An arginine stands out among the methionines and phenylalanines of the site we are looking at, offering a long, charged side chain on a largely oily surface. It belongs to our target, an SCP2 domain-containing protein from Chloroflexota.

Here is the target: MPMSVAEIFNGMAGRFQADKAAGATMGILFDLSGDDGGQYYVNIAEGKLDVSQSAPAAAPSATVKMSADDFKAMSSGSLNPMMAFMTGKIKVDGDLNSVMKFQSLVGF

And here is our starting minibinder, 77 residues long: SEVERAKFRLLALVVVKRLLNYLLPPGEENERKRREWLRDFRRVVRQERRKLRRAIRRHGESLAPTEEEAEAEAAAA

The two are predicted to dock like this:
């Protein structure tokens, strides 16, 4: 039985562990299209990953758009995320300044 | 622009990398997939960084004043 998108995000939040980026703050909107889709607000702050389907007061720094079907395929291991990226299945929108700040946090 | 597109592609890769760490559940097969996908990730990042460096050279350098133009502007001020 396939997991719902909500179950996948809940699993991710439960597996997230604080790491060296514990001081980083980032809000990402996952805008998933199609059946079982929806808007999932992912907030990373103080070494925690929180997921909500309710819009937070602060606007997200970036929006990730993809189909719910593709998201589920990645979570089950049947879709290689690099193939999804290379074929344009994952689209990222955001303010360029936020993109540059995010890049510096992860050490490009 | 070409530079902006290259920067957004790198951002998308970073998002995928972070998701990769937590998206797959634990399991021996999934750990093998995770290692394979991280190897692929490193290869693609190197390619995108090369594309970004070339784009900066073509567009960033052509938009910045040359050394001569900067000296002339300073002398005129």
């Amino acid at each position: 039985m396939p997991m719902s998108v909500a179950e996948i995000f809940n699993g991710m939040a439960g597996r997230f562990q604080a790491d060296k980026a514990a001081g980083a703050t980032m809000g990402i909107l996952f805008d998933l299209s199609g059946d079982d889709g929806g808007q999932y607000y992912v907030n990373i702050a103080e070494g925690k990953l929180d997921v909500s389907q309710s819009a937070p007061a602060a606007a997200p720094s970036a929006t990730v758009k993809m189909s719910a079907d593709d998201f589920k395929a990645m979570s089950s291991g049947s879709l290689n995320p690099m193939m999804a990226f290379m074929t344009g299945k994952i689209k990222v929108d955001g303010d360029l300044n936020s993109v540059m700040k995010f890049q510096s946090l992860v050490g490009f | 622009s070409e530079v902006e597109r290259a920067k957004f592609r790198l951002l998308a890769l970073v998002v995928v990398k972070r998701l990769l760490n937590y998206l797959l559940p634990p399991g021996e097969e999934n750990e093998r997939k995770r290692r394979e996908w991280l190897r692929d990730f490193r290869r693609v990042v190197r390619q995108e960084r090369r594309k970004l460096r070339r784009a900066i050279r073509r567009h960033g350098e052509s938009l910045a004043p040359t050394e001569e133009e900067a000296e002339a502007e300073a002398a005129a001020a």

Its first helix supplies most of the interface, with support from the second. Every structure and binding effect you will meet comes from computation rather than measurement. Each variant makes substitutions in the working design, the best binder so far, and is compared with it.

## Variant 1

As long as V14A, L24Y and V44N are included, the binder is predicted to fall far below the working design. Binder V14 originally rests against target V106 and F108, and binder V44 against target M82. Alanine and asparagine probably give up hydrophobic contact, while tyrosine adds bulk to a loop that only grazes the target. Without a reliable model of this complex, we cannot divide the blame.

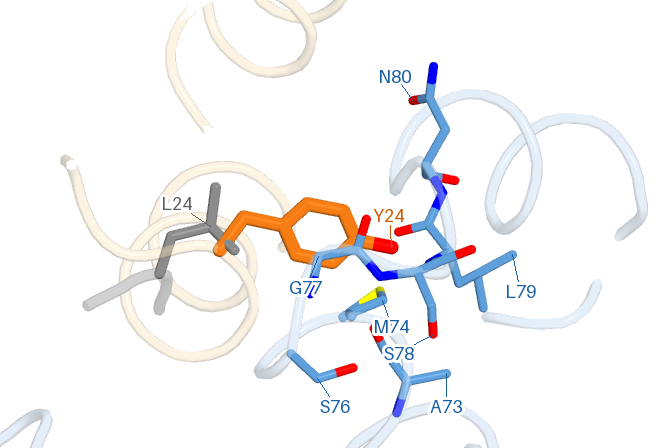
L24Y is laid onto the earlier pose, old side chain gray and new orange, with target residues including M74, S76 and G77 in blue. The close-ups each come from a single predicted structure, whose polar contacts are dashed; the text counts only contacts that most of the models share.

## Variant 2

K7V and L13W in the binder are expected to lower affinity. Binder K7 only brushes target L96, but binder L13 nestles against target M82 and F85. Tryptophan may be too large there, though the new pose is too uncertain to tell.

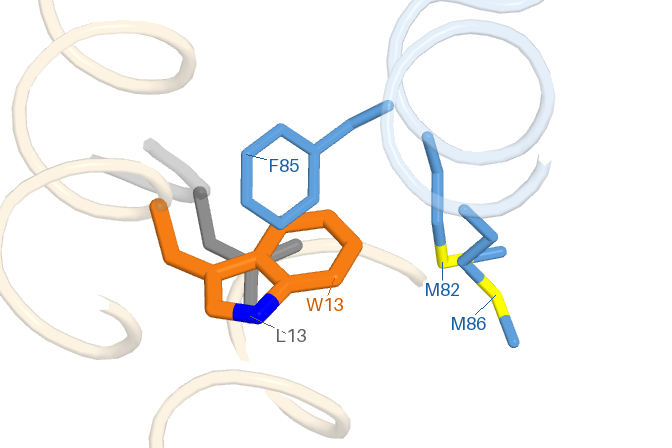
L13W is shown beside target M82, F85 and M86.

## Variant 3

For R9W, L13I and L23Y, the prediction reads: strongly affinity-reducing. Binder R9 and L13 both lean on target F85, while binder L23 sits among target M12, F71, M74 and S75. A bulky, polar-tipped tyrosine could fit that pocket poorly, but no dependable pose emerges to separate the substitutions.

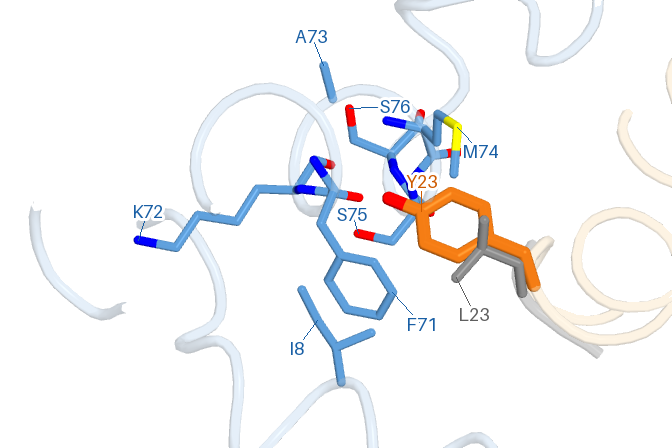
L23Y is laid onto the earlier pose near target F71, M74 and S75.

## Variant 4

========================================================================

Starting with the line that contains "## Variant 3", copy every line word for word through the end of the listing above, but leave out the pictures.

- **Your solution**:
## Variant 3

For R9W, L13I and L23Y, the prediction reads: strongly affinity-reducing. Binder R9 and L13 both lean on target F85, while binder L23 sits among target M12, F71, M74 and S75. A bulky, polar-tipped tyrosine could fit that pocket poorly, but no dependable pose emerges to separate the substitutions.

L23Y is laid onto the earlier pose near target F71, M74 and S75.

## Variant 4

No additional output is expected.